## WHAT YOU ARE ASKED TO DO
Go through the entries below. Copy each line in which "orange" appears.

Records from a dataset
BEGIN

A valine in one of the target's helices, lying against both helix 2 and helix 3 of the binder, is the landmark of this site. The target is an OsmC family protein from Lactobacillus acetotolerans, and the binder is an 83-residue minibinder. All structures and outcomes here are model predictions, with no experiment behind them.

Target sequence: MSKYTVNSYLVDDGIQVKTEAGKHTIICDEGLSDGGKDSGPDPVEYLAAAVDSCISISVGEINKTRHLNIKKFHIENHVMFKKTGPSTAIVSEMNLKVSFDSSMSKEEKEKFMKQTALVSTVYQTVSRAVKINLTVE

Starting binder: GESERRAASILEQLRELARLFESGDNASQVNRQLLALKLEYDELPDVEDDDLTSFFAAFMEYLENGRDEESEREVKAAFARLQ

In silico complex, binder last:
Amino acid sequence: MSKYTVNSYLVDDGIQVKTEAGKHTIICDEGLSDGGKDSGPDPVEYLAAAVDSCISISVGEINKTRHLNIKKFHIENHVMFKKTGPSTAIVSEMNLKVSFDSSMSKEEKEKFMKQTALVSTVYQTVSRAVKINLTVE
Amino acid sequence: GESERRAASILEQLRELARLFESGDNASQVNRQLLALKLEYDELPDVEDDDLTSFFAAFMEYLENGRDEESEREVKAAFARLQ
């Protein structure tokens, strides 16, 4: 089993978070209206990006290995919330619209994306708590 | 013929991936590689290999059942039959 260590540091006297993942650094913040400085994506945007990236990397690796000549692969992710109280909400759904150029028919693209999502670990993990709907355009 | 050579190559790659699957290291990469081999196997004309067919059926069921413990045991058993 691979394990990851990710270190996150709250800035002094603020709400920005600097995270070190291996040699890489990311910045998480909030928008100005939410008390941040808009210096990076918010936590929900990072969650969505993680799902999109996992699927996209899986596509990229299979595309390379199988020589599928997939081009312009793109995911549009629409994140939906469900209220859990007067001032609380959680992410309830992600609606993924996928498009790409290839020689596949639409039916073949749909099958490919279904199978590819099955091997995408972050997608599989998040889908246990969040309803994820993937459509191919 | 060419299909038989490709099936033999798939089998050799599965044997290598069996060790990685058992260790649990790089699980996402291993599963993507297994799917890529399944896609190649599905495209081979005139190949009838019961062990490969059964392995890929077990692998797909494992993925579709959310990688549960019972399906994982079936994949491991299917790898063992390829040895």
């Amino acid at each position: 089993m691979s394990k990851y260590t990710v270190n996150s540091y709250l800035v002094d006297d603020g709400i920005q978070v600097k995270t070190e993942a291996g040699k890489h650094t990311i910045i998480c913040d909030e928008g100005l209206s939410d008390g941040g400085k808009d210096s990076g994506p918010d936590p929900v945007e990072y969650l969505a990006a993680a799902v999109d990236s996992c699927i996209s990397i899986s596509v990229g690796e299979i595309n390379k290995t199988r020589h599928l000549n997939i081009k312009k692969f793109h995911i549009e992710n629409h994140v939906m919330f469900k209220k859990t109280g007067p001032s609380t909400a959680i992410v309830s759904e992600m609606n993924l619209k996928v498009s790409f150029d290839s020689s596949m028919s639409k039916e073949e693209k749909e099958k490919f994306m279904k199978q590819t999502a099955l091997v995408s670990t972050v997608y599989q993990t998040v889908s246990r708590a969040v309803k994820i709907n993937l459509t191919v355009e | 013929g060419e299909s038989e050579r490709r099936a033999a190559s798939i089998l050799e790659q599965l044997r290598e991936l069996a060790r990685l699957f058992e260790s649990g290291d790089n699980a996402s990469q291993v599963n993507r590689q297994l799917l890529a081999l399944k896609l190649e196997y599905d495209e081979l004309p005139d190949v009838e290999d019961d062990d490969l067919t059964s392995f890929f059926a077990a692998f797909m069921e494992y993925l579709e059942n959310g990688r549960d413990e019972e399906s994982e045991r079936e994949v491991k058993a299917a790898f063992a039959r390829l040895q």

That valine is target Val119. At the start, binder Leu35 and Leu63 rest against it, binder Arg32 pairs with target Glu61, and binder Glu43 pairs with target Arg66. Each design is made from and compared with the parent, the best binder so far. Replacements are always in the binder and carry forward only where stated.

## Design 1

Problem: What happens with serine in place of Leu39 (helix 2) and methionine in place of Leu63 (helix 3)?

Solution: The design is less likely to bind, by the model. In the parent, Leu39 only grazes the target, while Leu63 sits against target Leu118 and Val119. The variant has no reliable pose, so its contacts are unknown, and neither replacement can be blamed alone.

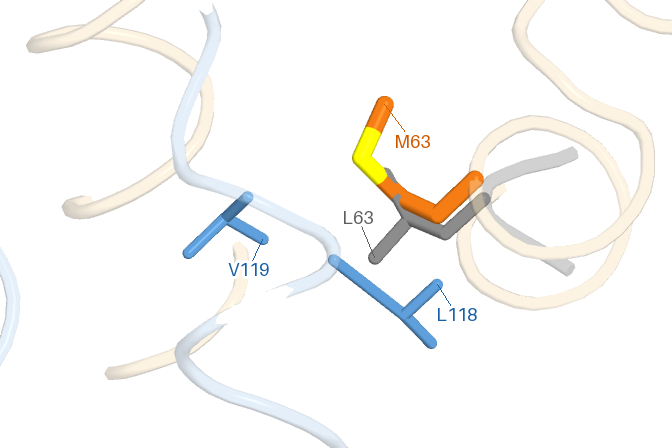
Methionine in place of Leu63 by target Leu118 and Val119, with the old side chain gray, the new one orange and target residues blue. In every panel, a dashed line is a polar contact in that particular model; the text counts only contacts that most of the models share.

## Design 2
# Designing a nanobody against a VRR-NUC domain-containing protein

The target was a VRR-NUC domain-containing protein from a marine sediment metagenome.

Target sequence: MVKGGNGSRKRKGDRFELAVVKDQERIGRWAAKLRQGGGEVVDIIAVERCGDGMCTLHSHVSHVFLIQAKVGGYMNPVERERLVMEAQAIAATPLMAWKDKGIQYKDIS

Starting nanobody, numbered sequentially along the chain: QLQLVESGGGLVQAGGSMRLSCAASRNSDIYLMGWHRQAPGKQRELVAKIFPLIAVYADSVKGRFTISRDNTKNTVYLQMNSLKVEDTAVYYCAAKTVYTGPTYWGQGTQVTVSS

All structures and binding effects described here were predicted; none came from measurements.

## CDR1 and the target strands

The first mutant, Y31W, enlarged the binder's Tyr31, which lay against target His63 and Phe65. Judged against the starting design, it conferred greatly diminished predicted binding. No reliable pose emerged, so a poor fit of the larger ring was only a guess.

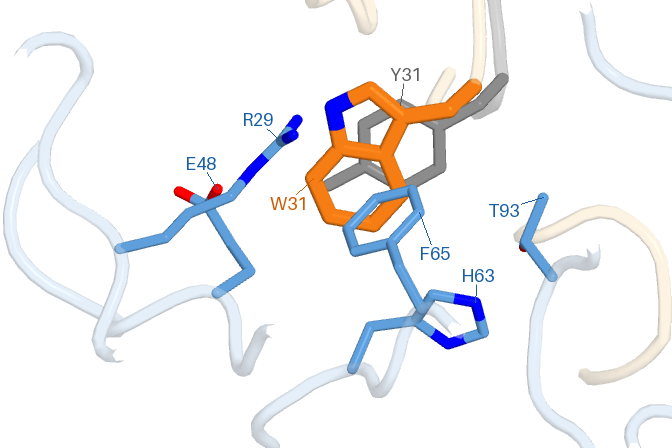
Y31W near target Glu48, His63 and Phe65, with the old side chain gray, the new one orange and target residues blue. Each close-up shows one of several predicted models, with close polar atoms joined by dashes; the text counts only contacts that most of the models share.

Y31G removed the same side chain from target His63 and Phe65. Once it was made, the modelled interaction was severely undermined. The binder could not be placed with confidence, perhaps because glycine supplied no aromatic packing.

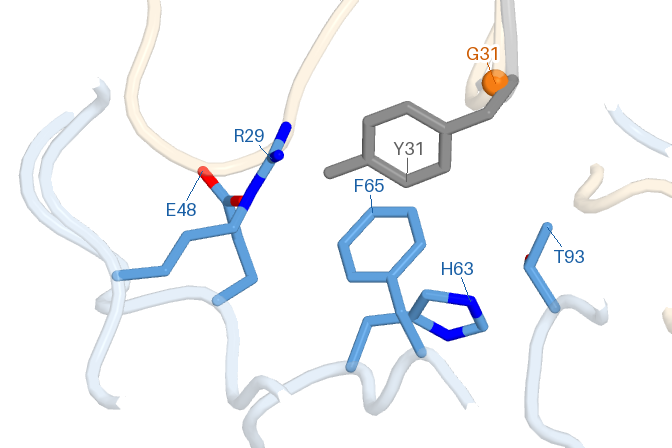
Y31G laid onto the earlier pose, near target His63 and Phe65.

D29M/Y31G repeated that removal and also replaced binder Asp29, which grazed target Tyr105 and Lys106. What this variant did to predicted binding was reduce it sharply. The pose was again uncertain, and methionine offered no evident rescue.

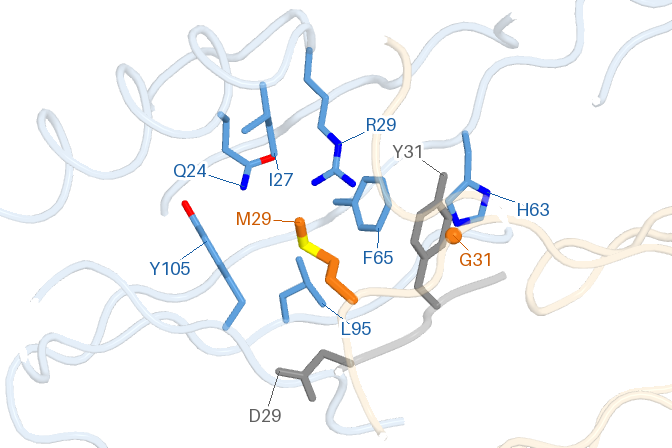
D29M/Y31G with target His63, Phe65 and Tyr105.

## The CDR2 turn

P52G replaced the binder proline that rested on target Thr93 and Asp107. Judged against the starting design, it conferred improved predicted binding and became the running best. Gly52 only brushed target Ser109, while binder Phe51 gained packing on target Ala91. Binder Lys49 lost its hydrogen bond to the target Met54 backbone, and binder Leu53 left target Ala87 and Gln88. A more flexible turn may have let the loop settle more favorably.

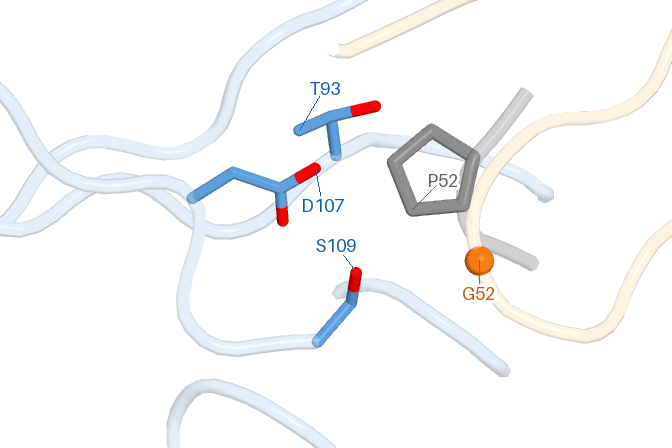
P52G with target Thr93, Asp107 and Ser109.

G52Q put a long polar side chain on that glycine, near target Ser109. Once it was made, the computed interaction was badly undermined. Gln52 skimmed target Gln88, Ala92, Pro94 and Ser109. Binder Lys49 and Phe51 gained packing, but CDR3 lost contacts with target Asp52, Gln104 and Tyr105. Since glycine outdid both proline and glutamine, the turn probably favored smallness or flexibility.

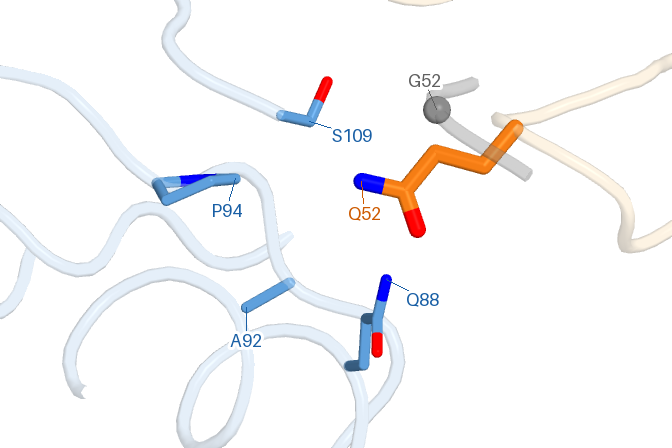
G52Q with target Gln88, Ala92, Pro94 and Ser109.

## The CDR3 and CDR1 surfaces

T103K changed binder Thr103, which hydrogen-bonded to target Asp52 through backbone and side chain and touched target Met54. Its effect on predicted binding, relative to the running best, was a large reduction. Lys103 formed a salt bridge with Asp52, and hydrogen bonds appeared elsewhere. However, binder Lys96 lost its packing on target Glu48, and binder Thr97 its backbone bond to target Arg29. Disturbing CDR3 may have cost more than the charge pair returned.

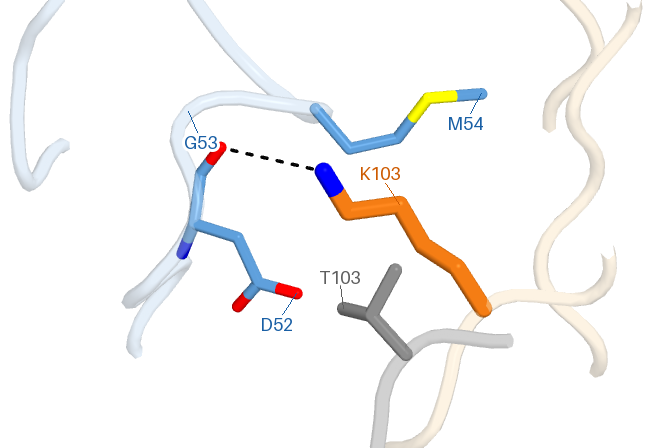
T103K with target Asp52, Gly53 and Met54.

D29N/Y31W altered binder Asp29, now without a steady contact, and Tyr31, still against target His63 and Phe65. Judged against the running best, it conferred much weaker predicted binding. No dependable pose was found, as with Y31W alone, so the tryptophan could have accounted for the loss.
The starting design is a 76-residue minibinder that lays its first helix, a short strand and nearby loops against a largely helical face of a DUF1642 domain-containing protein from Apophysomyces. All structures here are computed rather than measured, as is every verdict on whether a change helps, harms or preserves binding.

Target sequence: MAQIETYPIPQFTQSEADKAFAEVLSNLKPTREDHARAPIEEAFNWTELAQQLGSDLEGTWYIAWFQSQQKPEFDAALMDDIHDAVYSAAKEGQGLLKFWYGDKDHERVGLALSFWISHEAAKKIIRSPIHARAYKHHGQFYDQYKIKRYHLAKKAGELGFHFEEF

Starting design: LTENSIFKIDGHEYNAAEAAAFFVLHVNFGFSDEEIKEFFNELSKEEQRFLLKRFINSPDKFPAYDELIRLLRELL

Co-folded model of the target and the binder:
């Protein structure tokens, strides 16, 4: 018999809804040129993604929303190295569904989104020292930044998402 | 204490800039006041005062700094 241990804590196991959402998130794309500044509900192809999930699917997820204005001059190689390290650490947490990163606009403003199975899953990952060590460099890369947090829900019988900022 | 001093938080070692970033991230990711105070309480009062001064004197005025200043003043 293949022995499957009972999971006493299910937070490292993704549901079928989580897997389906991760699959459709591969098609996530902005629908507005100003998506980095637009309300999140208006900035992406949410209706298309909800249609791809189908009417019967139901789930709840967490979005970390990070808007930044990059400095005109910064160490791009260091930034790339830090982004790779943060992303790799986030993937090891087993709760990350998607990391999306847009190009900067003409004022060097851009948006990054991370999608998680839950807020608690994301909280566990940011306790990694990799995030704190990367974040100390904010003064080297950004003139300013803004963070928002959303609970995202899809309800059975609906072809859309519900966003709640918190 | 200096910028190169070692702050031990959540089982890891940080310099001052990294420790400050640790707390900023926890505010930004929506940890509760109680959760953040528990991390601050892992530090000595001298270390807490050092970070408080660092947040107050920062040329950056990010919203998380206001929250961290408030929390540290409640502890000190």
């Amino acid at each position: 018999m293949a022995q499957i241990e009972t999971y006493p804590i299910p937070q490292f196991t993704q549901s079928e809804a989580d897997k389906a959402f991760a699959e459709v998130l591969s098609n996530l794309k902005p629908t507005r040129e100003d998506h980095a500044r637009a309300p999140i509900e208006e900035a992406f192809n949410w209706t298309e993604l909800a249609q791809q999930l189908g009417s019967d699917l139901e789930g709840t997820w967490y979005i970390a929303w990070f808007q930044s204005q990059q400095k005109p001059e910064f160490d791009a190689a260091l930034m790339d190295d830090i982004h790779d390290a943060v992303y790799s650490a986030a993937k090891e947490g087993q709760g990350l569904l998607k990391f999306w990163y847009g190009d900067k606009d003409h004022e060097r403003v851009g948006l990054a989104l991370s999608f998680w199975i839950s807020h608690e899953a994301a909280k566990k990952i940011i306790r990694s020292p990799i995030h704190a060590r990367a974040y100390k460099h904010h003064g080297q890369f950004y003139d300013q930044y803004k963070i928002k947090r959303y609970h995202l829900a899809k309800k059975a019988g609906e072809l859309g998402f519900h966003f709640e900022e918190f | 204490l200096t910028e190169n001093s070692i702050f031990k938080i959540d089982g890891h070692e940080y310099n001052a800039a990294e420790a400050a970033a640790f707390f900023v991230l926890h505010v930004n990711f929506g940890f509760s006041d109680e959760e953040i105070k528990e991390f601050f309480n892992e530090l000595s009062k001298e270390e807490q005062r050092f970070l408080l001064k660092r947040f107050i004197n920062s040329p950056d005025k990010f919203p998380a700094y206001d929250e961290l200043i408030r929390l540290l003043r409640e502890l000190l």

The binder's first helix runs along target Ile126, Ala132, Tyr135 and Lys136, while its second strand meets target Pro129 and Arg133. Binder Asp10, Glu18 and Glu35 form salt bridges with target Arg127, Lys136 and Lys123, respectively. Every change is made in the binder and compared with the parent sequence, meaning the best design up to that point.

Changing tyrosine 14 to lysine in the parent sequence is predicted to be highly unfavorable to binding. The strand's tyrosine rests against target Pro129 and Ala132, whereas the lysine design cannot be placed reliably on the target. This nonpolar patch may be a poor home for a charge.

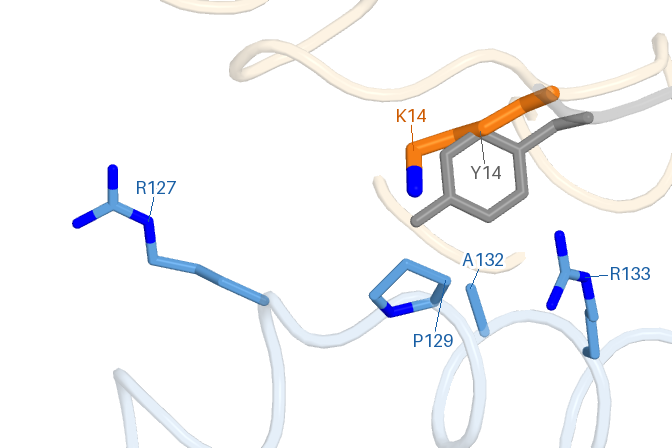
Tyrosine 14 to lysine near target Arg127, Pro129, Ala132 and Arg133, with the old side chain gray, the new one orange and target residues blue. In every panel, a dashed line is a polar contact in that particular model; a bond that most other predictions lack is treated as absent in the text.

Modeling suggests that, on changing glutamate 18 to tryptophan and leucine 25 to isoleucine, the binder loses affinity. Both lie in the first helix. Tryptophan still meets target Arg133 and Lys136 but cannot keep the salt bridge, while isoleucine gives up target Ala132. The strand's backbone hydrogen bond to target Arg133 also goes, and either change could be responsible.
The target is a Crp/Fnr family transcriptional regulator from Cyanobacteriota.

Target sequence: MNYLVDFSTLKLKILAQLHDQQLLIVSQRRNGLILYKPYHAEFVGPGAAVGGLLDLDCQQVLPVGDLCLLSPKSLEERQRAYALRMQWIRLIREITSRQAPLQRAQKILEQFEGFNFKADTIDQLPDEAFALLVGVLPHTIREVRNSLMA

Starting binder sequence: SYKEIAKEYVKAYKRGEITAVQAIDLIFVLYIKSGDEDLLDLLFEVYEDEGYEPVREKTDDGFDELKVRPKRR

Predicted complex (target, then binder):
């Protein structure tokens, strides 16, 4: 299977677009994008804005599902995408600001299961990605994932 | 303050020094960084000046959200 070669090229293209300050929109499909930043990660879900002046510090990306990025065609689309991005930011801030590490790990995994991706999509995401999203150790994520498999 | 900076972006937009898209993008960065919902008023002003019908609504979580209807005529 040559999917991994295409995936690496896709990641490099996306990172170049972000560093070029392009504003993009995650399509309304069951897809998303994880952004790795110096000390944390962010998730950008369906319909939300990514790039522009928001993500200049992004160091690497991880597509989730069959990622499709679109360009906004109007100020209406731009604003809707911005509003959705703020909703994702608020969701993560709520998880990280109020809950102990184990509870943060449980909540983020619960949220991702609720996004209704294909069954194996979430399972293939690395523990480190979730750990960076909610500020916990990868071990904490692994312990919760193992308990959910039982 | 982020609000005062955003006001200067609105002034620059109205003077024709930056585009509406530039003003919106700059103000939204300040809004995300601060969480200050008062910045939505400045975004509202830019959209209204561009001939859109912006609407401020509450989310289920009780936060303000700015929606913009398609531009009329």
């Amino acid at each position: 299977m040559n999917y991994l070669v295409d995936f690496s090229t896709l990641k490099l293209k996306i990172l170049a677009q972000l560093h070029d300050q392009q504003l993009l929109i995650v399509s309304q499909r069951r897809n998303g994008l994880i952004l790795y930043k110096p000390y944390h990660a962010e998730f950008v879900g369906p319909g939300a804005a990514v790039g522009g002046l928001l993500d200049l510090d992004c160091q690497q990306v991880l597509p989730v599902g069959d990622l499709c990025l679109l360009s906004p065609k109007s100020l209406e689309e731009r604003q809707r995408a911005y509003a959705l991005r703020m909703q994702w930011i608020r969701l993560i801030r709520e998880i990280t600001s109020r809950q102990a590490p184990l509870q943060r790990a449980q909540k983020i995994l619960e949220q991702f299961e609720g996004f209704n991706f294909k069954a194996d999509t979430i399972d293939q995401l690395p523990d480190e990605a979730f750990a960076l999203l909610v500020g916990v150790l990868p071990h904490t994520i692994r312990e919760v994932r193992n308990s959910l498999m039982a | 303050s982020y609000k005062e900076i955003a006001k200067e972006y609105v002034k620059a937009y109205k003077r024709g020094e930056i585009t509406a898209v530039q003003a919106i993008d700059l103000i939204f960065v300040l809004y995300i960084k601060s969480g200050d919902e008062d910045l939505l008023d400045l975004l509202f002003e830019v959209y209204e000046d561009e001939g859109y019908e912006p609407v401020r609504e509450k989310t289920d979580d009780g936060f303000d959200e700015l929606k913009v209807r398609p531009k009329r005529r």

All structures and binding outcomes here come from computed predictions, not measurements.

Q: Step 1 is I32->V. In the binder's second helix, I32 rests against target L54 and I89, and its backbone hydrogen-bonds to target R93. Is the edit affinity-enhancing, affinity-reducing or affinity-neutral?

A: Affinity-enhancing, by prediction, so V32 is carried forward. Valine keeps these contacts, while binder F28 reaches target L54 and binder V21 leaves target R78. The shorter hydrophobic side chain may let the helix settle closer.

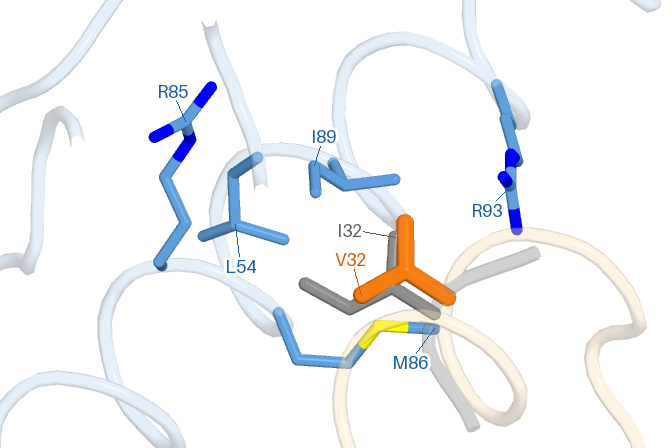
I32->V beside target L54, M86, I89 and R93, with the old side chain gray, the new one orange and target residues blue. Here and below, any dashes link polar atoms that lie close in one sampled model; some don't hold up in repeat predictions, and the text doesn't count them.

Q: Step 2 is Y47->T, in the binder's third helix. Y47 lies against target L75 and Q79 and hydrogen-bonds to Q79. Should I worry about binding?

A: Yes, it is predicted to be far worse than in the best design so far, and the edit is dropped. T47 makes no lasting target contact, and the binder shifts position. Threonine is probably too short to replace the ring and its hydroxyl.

END

## EXPECTED ANSWER
Methionine in place of Leu63 by target Leu118 and Val119, with the old side chain gray, the new one orange and target residues blue. In every panel, a dashed line is a polar contact in that particular model; the text counts only contacts that most of the models share.
Y31W near target Glu48, His63 and Phe65, with the old side chain gray, the new one orange and target residues blue. Each close-up shows one of several predicted models, with close polar atoms joined by dashes; the text counts only contacts that most of the models share.
Tyrosine 14 to lysine near target Arg127, Pro129, Ala132 and Arg133, with the old side chain gray, the new one orange and target residues blue. In every panel, a dashed line is a polar contact in that particular model; a bond that most other predictions lack is treated as absent in the text.
I32->V beside target L54, M86, I89 and R93, with the old side chain gray, the new one orange and target residues blue. Here and below, any dashes link polar atoms that lie close in one sampled model; some don't hold up in repeat predictions, and the text doesn't count them.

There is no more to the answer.